Упоение гоголевскими шедеврами становится все менее и менее безоблачным, когда начинаешь понимать, какая цена за них заплачена – но за иную цену в искусстве можно приобрести только безделушки. Зато на смену безмятежному наслаждению приходит изумление перед трагическим величием человеческого духа, способного испепелить свою телесную оболочку во имя того, что ему представляется истиной: ни Белинский, ни Гоголь не постояли за ценой. Мы, обычные люди, своей умеренностью и прохладцей как-то умудряемся примирять в своей душе противоречивые требования различных правд. Но каждая из них находит своих пророков, которые идут до конца и в одиночку расплачиваются за всех, становясь для нас то образцом, то предостережением.
«Изучив устав подробнее, Гоголь начал его придерживаться и, по-видимому, старался сделать более, нежели предписано уставом… Ходил в церковь, молился весьма много и необыкновенно тепло, от пищи воздерживался до чрезмерности: за обедом употреблял только несколько ложек овсяного супа на воде или капустного рассола».
«В четверг явился Гоголь в церковь еще до заутрени и исповедался. Перед принятием св. даров, за обеднею, пал ниц и много плакал.

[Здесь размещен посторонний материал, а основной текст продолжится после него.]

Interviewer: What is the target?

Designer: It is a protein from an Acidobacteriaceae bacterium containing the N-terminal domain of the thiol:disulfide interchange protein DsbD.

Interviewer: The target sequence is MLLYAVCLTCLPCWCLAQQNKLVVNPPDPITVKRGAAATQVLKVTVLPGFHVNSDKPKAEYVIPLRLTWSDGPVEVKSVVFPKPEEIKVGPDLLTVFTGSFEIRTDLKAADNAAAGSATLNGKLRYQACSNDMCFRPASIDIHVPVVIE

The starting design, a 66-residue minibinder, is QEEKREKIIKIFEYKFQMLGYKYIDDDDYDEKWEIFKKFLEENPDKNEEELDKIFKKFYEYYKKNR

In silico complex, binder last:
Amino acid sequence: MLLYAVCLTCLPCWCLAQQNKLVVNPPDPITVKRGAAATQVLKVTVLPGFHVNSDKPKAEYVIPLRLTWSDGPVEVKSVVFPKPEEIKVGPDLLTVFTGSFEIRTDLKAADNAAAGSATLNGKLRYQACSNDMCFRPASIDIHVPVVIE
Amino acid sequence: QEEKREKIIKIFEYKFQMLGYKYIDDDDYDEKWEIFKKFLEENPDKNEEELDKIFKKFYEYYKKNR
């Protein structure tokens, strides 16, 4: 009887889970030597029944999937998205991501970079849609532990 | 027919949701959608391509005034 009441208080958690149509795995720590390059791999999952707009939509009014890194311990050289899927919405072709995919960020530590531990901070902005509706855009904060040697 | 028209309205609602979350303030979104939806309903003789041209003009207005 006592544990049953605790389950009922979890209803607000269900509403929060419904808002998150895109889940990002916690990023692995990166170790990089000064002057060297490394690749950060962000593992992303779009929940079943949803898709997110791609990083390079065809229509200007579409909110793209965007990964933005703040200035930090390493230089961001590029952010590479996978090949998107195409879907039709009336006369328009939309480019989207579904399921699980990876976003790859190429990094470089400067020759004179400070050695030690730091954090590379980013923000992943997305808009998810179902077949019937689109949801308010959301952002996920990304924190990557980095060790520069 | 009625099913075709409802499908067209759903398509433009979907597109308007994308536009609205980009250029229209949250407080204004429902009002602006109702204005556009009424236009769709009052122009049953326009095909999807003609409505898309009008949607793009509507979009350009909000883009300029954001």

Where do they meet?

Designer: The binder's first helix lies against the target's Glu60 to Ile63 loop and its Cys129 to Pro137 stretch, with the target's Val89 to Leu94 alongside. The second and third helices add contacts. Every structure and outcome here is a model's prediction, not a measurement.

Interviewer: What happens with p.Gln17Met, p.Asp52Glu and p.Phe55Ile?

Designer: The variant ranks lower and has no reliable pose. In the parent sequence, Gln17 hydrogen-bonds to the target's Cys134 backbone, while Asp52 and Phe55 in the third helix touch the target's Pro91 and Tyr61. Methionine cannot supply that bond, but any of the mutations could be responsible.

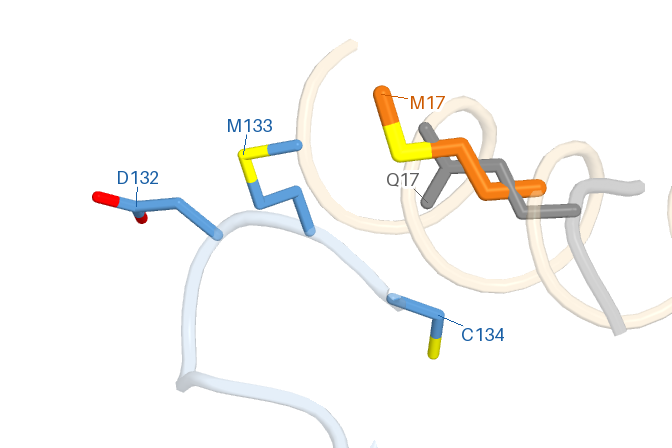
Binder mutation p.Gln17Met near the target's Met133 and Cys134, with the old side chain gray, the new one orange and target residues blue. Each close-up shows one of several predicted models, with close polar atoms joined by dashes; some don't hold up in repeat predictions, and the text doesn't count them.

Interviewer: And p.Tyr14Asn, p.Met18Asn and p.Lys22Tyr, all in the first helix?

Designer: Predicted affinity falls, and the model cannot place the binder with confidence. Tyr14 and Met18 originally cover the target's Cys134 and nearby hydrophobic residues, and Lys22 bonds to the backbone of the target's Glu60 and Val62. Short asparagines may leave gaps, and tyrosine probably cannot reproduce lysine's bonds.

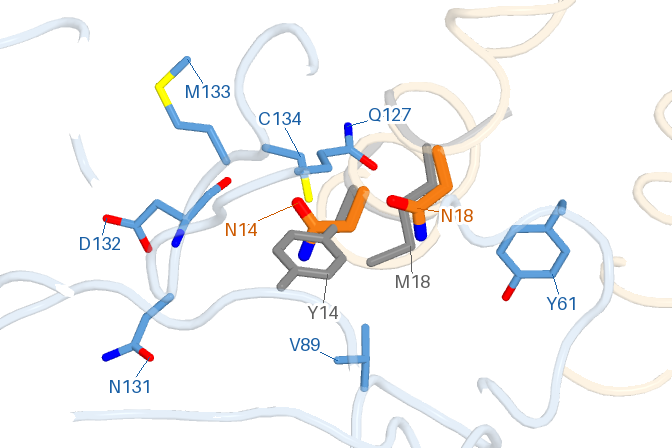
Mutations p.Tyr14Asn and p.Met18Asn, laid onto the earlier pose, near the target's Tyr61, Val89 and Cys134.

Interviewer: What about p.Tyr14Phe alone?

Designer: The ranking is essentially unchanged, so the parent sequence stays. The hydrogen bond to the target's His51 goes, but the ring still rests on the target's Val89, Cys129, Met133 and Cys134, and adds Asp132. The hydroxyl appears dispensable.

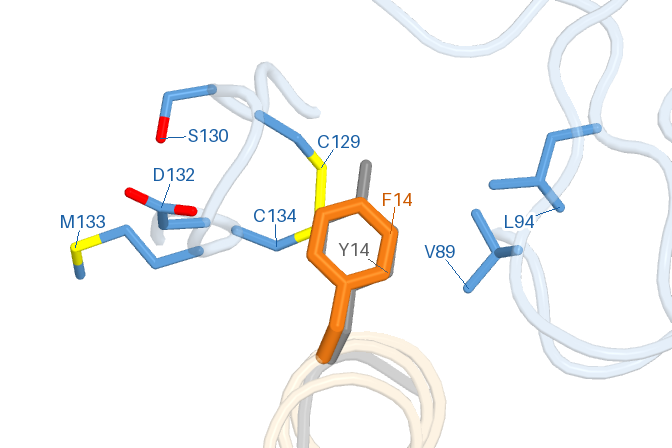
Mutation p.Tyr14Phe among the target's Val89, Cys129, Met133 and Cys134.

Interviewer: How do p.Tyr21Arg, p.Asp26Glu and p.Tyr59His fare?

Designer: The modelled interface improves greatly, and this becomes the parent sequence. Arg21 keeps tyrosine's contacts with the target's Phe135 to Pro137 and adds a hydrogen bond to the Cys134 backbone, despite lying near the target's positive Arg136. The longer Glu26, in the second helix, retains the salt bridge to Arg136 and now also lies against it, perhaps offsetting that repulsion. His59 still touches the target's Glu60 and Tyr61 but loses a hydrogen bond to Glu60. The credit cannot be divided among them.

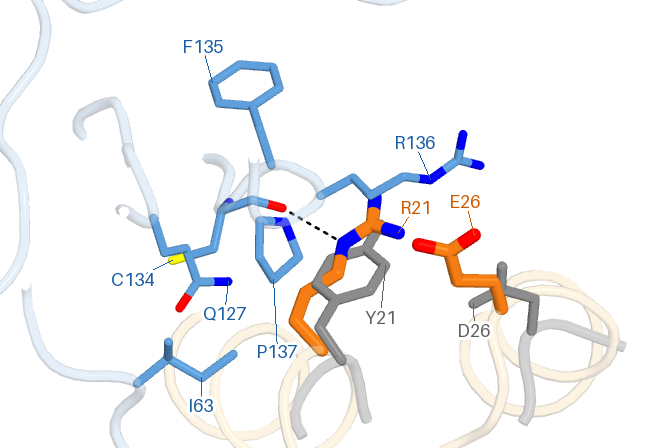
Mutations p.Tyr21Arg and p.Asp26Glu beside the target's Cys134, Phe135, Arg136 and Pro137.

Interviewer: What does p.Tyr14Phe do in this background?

Был уже слаб и почти шатался».
Так приближался к своему последнему часу тот, кого даже самые близкие люди столько раз именовали Тартюфом – «двуличным человеком, играющим комедию даже в том, что есть святейшего человеку». Интересно, с каким чувством перечитывали они его ошельмованную книгу: «Я люблю добро, я ищу его и сгораю им»?

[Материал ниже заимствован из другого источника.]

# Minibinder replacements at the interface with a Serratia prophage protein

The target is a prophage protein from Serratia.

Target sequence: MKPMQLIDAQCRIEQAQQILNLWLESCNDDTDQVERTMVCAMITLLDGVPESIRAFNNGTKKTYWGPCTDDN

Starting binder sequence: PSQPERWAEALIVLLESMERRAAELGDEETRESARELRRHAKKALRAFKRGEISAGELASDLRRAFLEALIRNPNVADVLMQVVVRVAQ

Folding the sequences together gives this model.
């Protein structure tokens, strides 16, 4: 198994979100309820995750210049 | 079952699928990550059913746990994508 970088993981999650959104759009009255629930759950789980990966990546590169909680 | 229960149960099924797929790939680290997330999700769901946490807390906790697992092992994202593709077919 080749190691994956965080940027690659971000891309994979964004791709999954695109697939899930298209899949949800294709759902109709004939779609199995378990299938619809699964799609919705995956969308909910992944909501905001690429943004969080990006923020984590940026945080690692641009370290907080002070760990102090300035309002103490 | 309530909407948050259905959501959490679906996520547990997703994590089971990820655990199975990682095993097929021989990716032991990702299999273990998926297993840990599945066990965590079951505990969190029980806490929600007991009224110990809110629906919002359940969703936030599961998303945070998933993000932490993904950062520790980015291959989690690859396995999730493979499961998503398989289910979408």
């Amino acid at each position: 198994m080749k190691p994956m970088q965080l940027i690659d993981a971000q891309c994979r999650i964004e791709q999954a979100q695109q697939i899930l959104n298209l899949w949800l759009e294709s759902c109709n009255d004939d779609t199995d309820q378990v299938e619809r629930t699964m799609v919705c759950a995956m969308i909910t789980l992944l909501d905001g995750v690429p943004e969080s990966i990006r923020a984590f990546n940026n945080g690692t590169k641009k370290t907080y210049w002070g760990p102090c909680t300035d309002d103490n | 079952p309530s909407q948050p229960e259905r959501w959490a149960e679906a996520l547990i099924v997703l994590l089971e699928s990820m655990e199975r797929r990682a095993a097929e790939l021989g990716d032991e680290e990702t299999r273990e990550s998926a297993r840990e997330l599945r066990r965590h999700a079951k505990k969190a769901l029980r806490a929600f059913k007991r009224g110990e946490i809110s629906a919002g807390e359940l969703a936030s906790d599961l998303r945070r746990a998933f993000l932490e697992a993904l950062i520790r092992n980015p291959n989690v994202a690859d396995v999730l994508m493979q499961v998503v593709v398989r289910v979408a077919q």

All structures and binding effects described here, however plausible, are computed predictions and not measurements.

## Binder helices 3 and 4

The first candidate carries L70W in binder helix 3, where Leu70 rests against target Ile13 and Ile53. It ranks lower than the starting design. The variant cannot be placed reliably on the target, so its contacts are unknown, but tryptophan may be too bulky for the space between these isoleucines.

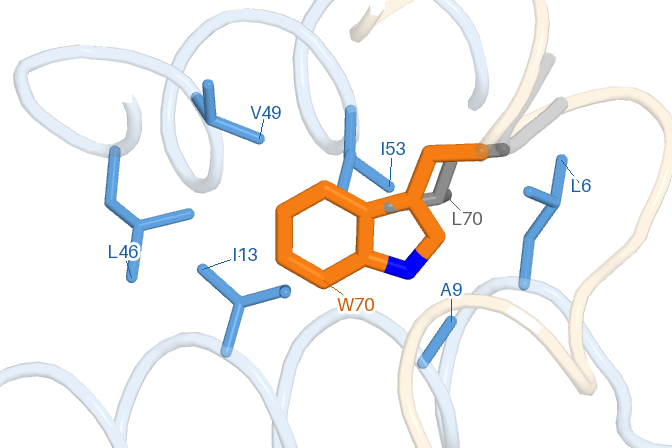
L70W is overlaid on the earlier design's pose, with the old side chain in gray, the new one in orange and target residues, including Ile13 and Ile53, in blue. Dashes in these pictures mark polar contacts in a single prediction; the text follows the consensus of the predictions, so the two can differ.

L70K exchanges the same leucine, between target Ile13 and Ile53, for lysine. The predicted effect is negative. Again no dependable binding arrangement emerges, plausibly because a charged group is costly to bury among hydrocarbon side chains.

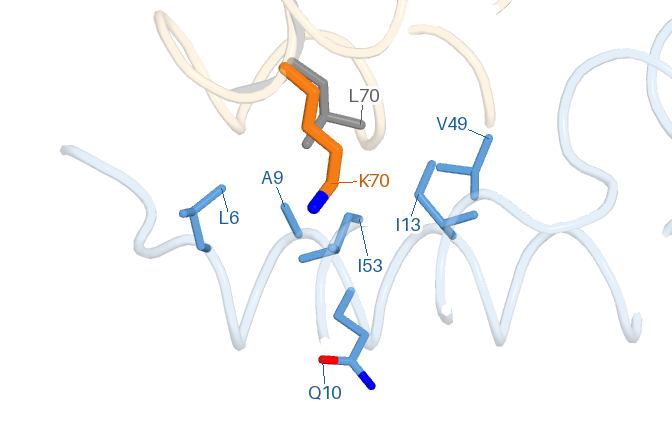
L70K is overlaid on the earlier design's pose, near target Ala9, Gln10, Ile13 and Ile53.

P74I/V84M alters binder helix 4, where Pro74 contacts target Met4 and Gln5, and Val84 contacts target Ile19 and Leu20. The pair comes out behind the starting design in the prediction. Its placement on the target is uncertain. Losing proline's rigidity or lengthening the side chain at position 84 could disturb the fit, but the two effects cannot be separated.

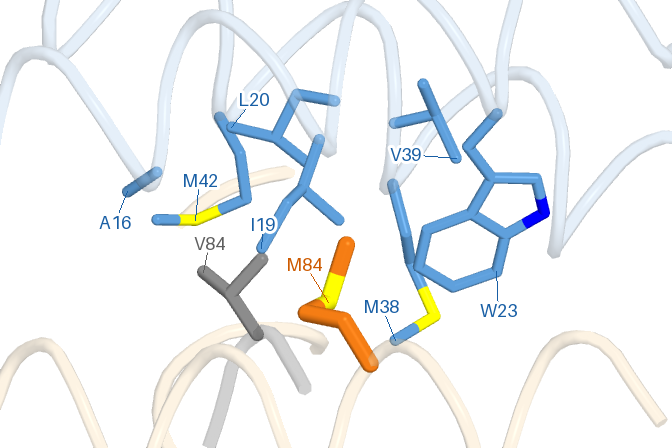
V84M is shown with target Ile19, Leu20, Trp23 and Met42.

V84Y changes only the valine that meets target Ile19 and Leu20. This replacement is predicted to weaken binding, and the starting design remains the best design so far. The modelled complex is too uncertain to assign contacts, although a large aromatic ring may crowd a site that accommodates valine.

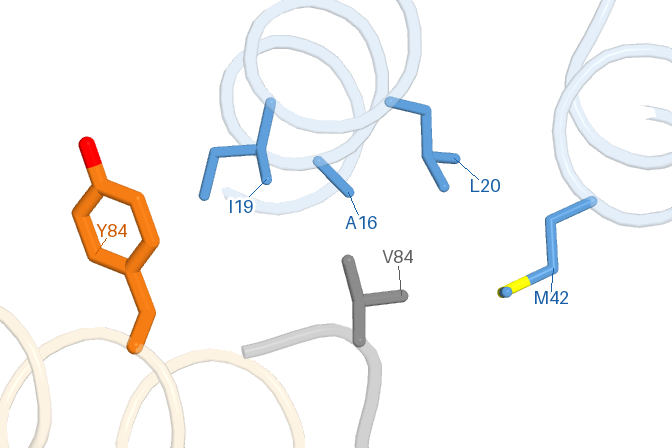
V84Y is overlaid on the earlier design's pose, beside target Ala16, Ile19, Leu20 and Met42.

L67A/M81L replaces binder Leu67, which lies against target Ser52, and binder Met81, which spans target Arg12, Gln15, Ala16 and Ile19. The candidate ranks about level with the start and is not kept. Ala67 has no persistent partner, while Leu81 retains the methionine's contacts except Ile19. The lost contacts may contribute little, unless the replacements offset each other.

Приезжая в Москву, я всегда отправляюсь на Никитский бульвар к дому Талызина, в котором Гоголь окончательно свел себя в могилу, предварительно сжегши второй том «Мертвых душ», где должно было предстать несметное богатство русского духа. «Долго огонь не мог пробраться сквозь толстые слои бумаги, но, наконец, вспыхнул, и все погибло. Рассказывают, что Гоголь долго сидел неподвижно и наконец проговорил: «Негарно мы зробили, недобре дило». Это было сказано мальчику, бывшему ему камердинером». Здесь, как и всюду, свидетельства современников чуточку расходятся, но разница невелика: просто сидел он задумавшись, а потом заплакал или сначала перекрестил мальчика и лег на диван, а заплакал лишь после.